--- PROVIDED DATA ---

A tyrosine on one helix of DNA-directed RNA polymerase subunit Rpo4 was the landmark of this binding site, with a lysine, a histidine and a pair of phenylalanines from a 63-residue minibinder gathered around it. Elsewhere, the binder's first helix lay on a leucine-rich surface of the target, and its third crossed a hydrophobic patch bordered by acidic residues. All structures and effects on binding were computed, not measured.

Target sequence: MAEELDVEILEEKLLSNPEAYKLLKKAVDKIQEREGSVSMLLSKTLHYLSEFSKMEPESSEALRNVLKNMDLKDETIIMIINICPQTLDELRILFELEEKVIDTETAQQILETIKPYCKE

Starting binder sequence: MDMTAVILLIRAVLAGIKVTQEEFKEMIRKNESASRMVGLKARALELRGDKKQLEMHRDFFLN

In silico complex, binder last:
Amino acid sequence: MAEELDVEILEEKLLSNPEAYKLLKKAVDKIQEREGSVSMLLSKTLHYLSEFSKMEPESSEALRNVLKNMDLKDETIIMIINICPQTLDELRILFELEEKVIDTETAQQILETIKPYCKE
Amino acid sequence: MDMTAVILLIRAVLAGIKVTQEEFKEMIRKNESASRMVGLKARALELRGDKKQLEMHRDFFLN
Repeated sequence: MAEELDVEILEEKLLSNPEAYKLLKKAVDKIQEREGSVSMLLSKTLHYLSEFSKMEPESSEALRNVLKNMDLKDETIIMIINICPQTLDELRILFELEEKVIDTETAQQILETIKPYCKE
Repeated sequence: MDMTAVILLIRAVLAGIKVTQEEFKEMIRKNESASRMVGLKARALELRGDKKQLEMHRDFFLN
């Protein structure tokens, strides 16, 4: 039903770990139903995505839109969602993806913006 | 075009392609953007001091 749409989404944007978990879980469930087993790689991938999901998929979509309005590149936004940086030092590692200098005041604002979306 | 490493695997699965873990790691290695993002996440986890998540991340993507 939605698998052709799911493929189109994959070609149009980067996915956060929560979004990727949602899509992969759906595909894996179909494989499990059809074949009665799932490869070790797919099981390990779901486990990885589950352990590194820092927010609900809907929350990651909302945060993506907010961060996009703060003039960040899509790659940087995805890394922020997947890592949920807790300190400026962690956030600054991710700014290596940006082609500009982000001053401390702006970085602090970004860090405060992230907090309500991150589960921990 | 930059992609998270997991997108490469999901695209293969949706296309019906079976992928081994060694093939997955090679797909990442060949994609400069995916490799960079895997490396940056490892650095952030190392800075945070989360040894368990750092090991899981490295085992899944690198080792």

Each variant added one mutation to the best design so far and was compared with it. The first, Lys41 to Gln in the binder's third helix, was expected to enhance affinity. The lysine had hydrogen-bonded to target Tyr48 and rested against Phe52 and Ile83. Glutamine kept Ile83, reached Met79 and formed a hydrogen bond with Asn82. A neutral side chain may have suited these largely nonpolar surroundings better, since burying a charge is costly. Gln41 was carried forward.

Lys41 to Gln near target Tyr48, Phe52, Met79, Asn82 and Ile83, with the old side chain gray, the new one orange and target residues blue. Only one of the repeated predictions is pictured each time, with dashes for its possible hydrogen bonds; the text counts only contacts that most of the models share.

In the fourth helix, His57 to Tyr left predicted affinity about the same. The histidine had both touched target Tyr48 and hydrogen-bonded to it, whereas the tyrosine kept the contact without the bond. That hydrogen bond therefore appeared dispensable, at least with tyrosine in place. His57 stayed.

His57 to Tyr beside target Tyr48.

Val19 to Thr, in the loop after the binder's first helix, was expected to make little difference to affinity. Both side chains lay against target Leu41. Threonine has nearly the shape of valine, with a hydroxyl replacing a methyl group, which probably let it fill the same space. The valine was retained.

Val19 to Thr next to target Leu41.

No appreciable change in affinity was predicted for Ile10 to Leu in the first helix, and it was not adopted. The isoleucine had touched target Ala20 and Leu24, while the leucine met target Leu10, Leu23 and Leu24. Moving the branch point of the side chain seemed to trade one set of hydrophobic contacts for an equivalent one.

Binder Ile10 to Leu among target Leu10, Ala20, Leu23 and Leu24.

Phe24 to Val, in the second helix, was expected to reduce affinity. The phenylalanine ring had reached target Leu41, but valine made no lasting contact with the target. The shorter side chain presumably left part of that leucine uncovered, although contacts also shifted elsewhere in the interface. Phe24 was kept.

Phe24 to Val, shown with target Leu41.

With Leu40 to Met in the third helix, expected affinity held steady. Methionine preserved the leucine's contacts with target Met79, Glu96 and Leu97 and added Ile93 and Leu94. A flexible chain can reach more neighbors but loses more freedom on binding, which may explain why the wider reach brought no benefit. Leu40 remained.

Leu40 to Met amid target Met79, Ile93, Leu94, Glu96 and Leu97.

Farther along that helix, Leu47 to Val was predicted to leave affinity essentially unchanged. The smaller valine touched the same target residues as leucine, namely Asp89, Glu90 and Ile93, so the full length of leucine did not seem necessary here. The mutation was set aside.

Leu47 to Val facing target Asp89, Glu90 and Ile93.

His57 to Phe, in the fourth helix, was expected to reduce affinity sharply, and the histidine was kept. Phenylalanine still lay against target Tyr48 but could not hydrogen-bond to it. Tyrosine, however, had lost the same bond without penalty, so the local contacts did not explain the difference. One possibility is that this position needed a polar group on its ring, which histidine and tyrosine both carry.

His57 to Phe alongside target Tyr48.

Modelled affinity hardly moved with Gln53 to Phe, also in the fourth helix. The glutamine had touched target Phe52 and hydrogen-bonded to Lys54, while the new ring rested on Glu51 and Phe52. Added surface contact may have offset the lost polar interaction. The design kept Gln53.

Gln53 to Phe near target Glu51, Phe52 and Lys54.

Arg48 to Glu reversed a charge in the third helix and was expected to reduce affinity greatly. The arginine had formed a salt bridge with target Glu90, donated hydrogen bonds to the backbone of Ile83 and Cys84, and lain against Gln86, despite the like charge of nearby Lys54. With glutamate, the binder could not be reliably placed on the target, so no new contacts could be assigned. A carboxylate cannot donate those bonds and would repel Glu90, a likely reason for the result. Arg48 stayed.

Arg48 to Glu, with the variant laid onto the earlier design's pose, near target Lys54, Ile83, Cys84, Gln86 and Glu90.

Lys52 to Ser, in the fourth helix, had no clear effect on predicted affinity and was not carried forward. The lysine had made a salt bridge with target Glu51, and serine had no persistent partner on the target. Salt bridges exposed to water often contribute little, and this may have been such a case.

---

From the listing above, return the lines starting at the one with "No appreciable change" and ending at the one with "Leu40 to Met amid", both kept, exactly as they appear and nothing more.

No appreciable change in affinity was predicted for Ile10 to Leu in the first helix, and it was not adopted. The isoleucine had touched target Ala20 and Leu24, while the leucine met target Leu10, Leu23 and Leu24. Moving the branch point of the side chain seemed to trade one set of hydrophobic contacts for an equivalent one.

Binder Ile10 to Leu among target Leu10, Ala20, Leu23 and Leu24.

Phe24 to Val, in the second helix, was expected to reduce affinity. The phenylalanine ring had reached target Leu41, but valine made no lasting contact with the target. The shorter side chain presumably left part of that leucine uncovered, although contacts also shifted elsewhere in the interface. Phe24 was kept.

Phe24 to Val, shown with target Leu41.

With Leu40 to Met in the third helix, expected affinity held steady. Methionine preserved the leucine's contacts with target Met79, Glu96 and Leu97 and added Ile93 and Leu94. A flexible chain can reach more neighbors but loses more freedom on binding, which may explain why the wider reach brought no benefit. Leu40 remained.

Leu40 to Met amid target Met79, Ile93, Leu94, Glu96 and Leu97.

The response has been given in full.